The second optimisation is treating the whole system’s memory hierarchy as fair game. Keep hot blocks in GPU memory, spill warm ones to CPU RAM (a bit slower), and park cold ones on SSDs (much slower), exactly the way an OS pages between RAM and disk. Moonshot AI’s Mooncake, which serves their Kimi assistant, builds the entire system around a disaggregated pool of KV cache stitched together from the spare DRAM and SSDs of the cluster, and reports handling up to several times more traffic under the same latency budget.
None of those ideas are new. Sending a sequence’s cache to whichever machine will process it fastest is just a new form of page migration on a NUMA box. Spilling cold blocks to slower, cheaper storage is the same old memory hierarchy. Pooling cache across nodes is distributed shared memory.
vLLM’s innovation did more than just avoid memory fragmentation. The block, that little sixteen-token page, turns the KV cache from a fixed cost into something you can schedule, and a large amount of recent infrastructure work is really just deciding where each block should live.

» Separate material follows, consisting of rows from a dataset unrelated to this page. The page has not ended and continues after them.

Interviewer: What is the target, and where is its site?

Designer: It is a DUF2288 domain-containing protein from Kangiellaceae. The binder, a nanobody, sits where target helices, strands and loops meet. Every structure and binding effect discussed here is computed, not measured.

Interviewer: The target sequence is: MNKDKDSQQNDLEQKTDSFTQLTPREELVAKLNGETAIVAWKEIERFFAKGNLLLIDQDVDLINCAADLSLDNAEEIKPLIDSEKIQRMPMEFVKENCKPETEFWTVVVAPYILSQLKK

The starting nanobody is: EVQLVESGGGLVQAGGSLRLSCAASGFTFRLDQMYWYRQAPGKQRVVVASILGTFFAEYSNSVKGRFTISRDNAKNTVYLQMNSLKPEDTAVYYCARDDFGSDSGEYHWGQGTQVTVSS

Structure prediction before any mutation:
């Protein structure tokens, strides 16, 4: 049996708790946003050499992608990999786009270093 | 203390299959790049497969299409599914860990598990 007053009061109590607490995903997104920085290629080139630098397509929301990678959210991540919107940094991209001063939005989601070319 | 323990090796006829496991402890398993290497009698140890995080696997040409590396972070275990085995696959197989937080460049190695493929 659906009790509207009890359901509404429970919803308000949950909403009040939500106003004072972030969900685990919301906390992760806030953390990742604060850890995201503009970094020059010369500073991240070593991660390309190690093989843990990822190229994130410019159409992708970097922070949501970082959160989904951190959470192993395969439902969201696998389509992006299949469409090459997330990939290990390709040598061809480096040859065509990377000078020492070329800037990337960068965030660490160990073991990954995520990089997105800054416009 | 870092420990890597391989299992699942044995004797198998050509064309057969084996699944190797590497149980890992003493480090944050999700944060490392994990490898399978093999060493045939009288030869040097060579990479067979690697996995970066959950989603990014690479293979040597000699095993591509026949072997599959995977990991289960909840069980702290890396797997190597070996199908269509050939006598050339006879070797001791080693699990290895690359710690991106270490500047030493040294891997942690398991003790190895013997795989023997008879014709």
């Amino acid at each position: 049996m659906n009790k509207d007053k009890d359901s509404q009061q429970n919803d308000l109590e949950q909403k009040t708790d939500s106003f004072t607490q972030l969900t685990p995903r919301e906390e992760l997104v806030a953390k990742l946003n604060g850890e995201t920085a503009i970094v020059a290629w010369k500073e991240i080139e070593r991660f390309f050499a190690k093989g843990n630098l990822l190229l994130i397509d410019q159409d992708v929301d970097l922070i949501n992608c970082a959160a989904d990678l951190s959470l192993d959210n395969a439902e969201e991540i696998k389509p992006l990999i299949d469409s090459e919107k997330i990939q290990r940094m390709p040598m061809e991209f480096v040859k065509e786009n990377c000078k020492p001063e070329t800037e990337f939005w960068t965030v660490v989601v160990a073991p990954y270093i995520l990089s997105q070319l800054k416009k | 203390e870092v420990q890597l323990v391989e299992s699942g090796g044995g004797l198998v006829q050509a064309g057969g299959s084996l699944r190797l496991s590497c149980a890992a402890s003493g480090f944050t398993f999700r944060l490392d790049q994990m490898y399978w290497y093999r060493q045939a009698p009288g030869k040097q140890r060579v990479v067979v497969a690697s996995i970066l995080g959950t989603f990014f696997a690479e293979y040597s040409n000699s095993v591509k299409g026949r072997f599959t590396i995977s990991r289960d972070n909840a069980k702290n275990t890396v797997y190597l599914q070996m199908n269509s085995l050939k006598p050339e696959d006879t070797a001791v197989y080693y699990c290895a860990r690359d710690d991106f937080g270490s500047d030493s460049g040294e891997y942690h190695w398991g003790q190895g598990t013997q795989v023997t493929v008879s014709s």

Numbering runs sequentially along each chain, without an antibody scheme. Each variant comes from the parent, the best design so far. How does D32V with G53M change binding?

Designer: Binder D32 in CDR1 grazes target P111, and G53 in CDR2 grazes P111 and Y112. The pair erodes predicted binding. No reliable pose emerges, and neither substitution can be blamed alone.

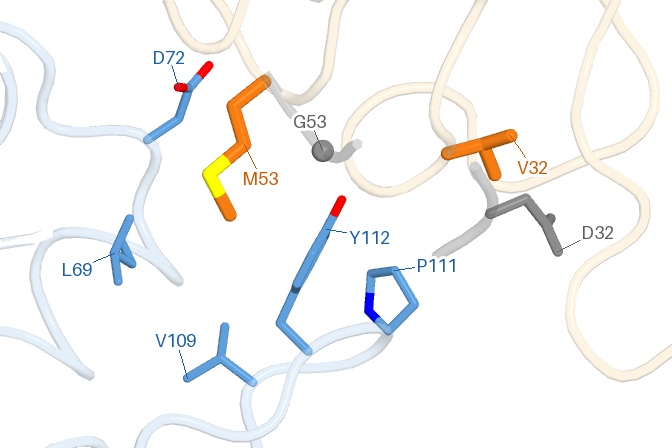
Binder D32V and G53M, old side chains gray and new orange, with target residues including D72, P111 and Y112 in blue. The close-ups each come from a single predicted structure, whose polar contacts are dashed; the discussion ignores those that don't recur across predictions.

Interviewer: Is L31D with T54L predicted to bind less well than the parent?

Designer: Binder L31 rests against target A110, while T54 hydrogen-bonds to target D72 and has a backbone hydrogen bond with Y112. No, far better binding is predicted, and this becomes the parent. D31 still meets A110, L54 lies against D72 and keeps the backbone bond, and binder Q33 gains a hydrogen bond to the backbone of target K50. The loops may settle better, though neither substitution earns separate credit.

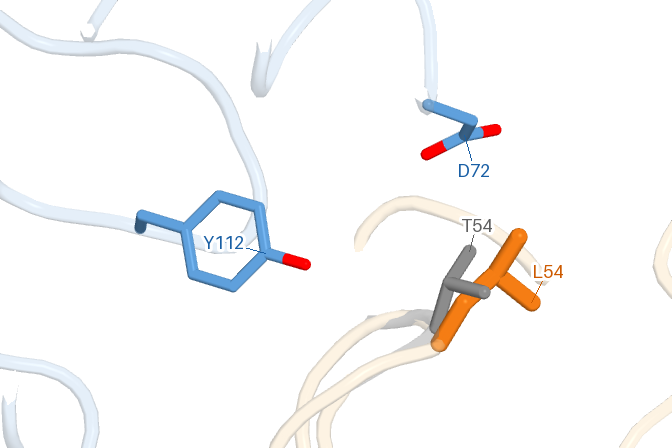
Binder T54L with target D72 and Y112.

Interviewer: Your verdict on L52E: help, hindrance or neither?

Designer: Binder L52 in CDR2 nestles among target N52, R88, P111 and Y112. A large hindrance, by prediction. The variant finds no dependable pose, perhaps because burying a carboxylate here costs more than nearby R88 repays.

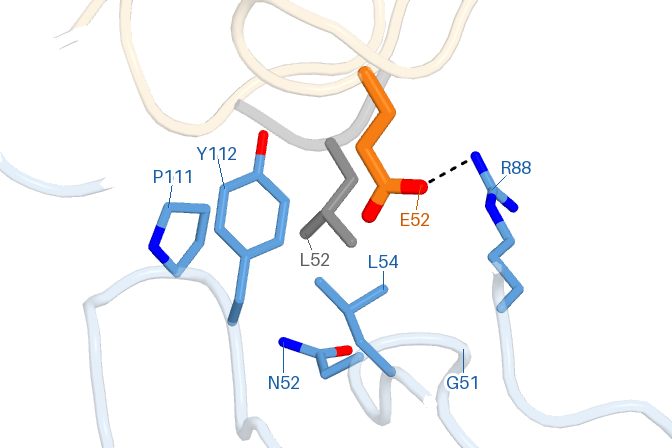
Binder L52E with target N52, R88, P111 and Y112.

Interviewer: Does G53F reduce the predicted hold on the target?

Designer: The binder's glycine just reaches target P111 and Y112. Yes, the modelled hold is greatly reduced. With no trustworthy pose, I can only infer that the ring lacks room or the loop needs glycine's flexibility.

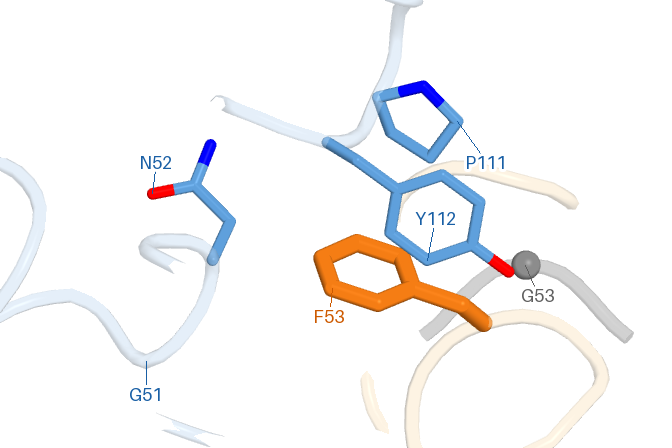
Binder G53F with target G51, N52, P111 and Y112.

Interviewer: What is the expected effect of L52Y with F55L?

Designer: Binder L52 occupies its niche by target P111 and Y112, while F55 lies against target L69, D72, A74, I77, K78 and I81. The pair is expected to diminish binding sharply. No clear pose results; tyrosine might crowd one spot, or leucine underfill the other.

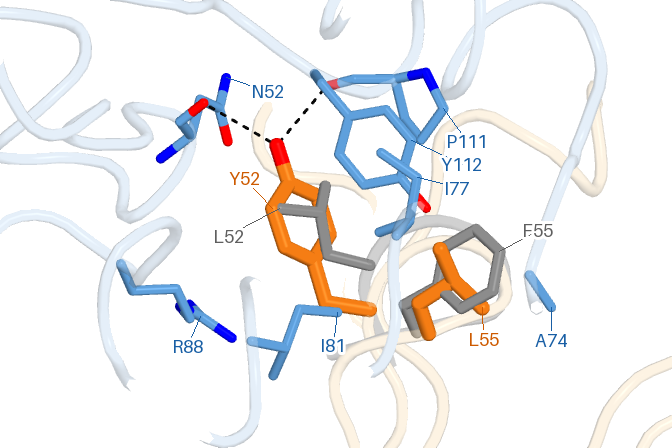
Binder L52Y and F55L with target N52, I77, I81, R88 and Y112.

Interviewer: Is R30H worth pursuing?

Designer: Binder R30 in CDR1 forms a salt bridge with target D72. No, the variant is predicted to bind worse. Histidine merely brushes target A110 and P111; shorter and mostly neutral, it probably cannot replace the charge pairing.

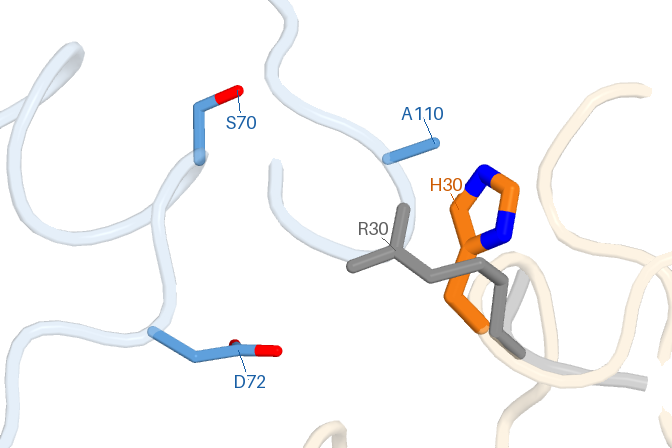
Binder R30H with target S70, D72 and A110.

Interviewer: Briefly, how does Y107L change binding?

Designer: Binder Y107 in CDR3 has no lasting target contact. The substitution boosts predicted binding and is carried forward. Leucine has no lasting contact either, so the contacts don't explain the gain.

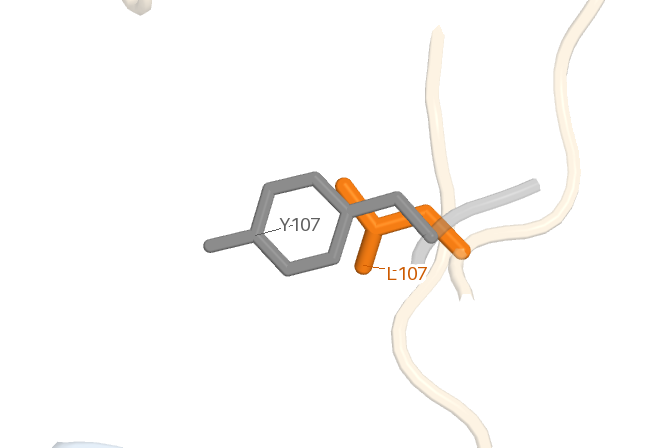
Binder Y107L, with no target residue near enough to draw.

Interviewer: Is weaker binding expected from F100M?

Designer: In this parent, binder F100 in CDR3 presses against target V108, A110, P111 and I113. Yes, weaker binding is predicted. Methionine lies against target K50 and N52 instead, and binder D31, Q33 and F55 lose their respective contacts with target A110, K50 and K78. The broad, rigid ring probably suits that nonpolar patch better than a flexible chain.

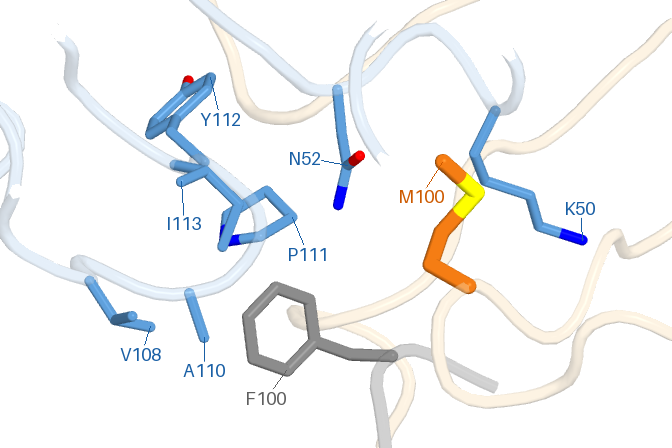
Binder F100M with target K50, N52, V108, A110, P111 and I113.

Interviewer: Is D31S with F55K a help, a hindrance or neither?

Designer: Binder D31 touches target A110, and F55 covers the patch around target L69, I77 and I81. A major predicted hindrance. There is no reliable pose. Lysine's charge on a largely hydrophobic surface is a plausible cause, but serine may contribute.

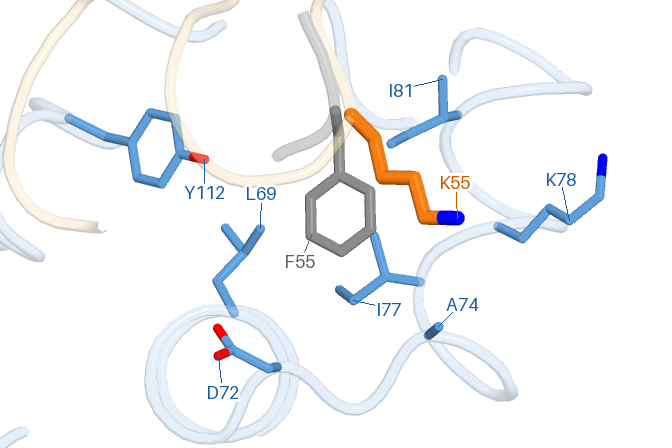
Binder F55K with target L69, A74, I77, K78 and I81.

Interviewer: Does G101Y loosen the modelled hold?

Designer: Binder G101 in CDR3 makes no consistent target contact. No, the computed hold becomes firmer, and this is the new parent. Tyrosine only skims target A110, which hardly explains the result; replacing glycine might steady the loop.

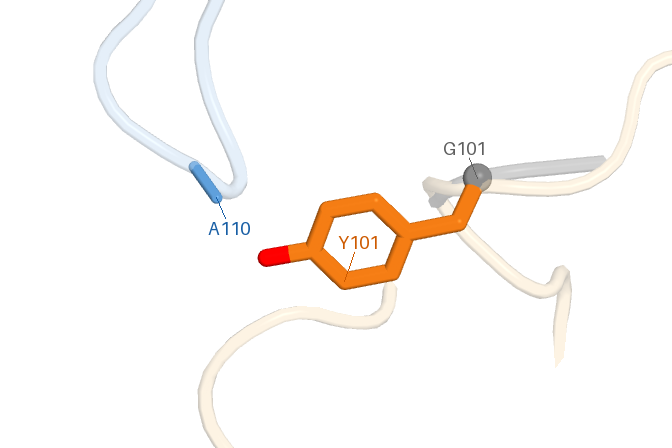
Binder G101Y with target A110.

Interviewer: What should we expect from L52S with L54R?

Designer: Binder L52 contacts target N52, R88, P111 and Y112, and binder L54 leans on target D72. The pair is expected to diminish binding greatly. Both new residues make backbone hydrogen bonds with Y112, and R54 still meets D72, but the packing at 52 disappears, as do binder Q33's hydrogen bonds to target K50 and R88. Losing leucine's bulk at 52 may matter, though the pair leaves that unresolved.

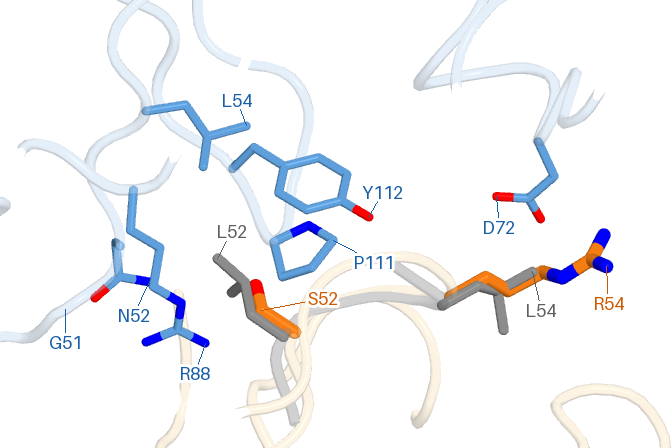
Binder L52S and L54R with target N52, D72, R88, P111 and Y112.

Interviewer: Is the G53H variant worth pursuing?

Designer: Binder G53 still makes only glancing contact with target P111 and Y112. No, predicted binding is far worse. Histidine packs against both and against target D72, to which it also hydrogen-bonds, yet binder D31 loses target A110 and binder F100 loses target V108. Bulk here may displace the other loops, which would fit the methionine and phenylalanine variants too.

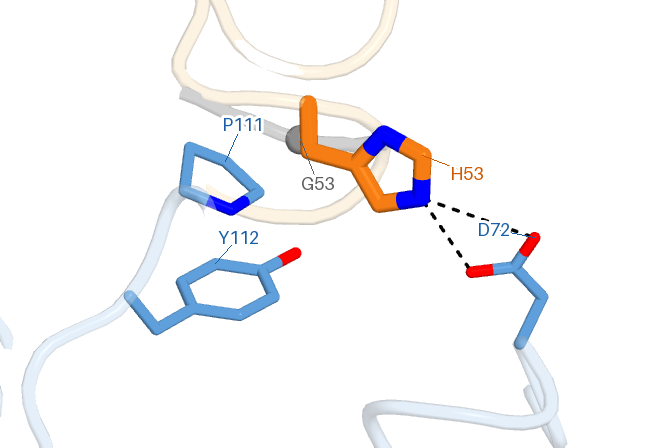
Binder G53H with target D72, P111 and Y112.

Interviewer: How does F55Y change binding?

AI infrastructure reinvents CS fundamentals
Look back over the post and almost every part of vLLM we’ve met is an old idea with a new form. The KV cache is memoisation, PagedAttention is paging, and the copy-on-write behind prompt sharing is lifted straight from fork(). Running out of blocks is swapping, and overdoing it is thrashing. vAttention repeats the decades-old argument about whether address translation belongs in software or hardware, the cache-sharing leak is a memory-deduplication side channel, and shipping caches between machines is the memory hierarchy all over again.
I don’t mean that as a criticism. Reusing good ideas is good engineering, and the vLLM authors knew precisely what they were borrowing and why it was appropriate. But it tells you where the leverage is. The people who see these systems most clearly aren’t the ones who memorised the newest vocabulary fastest. They’re the ones who already understand paging, swapping, caching and copy-on-write, so when a serving system hits a wall they recognise which decades-old idea fits the gap. AI and LLMs are extremely demanding and push computer systems to their limits. CS fundamentals are more relevant than ever.
If you want to get a better understanding of the nitty-gritty, I recommend taking a look at tiny-vllm. It builds a paged KV cache and the attention kernel that reads through it in a couple of thousand lines of C++ and CUDA. It’s pretty readable (by C++/CUDA standards).
And, of course, if you want the foundations the whole thing stands on, that’s what the book is for: the operating systems chapter on paging, swapping and scheduling, and the computer architecture chapter on caches and the memory hierarchy. Learn those once and you’ll keep spotting them, in vLLM and in whatever the next inference server decides to borrow.